Why?  Why?  Have you heard the latest hits on the charts?  All you hear are synthesizers and electronic noise.  Computerized music has been the bedrock of early-twenty-first-century pop, and electric-guitar music has been pushed aside.  Some folks have blamed the failure of the record business in the age of digital downloading that has all but rendered vinyl records and compact discs obsolete.  But other forms of music are thriving in the age of digital downloading; in fact, downloads of hip-hop are now outnumbering downloads of rock tracks.  A better explanation is that not only are kids today more into the new technology that produces new sounds and provides new ways to access them, they themselves would prefer to make music with computers because learning how to play a Fender or a Les Paul is "too hard". . .  and besides, the electric guitar takes so damn long to master.  Why take all that time to play a traditional instrument when you can program a computer to make music instantaneously?    
Then there's the coolness factor.  Rappers like Kanye West have promoted their "music" as rock and roll and have declared their sound to be relevant and fresh, implying that guitar rock is neither of those things. Old-fashioned rock and roll music played on a Fender or a Les Paul is dismissed as "dad rock," something your dorky father listens to.  Kids can't be bothered with the real genius of an Eric Clapton or a Duane Allman.  And yes, there's the racial issue - traditional rock and roll is laughed off as "white guys with guitars," ignoring not only the legacies of Hendrix and Prince but also ignoring current black rock guitarists like Gary Clark, Jr.
As hip-hop has gone on the offensive, defending traditional rock and roll in general and electric-guitar rock in particular can get you into trouble.  Remember when, in 2008, then-Oasis member Noel Gallagher criticized organizers of the annual Glastonbury Festival for booking BeyoncĂ©'s husband, Mr. Shawn Carter, as a headliner for that year's show?  I talked about this before on my blog.  Gallagher's objection was based on the the tradition that Glastonbury had been a showcase for guitar music.  But Mr. Carter himself would have none of that.
"We don't play guitars, Noel," he said of himself and other rappers, "but hip-hop has put in its work like any other form of music. This headline show is just a natural progression. Rap music is still evolving. From Afrika Bambaataa DJ-ing in the Bronx and Run-DMC going platinum, to Jazzy Jeff and the Fresh Prince winning the first rap Grammy, I'm just next in the line. We have to respect each other's genre of music and move forward."
We all know what happened at Glastonbury in 2008, and it took awhile for Noel Gallagher to recover from the backlash he got.  It was also in 2008, incidentally, that MTV personality Matt Pinfield made his effort to launch rock station WRXP in New York.  You know all about that as well.  :-(   
And prospects for the electric guitar are unlikely to get better as more kids become entranced by electronic music.  Even Paul McCartney has conceded as much, saying that there's just no new electric-guitar talent (not even Gary Clark, Jr.?) to inspire the youth of today.  Paul McCartney, by the way, first experimented with electronic music in the 1960s, and with far less technology at his hands then than some kid with a laptop has now.
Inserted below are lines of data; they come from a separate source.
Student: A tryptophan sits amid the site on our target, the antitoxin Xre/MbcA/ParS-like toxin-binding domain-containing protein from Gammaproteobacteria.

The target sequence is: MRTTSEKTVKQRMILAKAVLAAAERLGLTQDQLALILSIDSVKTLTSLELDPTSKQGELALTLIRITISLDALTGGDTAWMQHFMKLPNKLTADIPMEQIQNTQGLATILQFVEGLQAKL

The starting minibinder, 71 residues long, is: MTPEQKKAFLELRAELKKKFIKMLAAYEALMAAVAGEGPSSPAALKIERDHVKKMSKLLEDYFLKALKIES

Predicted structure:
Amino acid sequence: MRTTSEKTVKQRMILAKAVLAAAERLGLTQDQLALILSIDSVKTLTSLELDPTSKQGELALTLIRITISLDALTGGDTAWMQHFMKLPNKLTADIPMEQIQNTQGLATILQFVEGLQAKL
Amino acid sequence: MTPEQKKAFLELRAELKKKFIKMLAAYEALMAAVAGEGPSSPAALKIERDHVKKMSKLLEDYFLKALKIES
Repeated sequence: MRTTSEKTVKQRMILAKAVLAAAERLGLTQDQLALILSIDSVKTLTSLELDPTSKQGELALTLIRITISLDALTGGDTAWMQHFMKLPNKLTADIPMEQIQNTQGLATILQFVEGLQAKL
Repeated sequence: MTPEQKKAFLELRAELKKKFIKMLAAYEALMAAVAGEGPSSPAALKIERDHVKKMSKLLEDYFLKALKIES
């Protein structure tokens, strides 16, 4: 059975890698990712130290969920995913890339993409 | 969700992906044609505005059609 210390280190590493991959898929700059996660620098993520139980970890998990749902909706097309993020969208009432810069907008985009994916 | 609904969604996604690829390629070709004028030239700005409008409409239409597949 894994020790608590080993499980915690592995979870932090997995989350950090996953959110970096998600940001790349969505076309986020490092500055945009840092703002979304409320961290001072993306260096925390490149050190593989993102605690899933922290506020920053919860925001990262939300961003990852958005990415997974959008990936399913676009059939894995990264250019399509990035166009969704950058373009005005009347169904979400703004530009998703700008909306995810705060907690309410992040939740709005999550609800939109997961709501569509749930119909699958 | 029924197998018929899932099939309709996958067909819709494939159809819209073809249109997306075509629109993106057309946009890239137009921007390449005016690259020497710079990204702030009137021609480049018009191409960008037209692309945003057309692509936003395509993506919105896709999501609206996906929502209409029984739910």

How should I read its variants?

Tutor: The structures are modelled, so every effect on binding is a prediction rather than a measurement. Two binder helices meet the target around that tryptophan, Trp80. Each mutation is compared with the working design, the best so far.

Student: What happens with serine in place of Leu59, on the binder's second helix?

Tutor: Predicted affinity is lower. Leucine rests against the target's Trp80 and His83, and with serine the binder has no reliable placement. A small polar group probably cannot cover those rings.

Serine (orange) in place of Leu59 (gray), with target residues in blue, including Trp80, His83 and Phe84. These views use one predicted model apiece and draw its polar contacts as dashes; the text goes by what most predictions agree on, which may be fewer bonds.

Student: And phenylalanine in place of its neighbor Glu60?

Guitar music will survive - just not the electrified sort.  In a bizarre twist, thanks to the popularity of country music and thanks also to singer-songwriters like Taylor Swift, sales of acoustic guitars are up.  
That should be good news for people whose first career choice - say, politics - doesn't pan out. 
Martin O'Malley, you do indeed have a future.
(P.S.  Although I am obviously so disgusted with where popular music has been heading that I haven't published any record reviews on Sundays in this space lately, I hope to write some more soon.)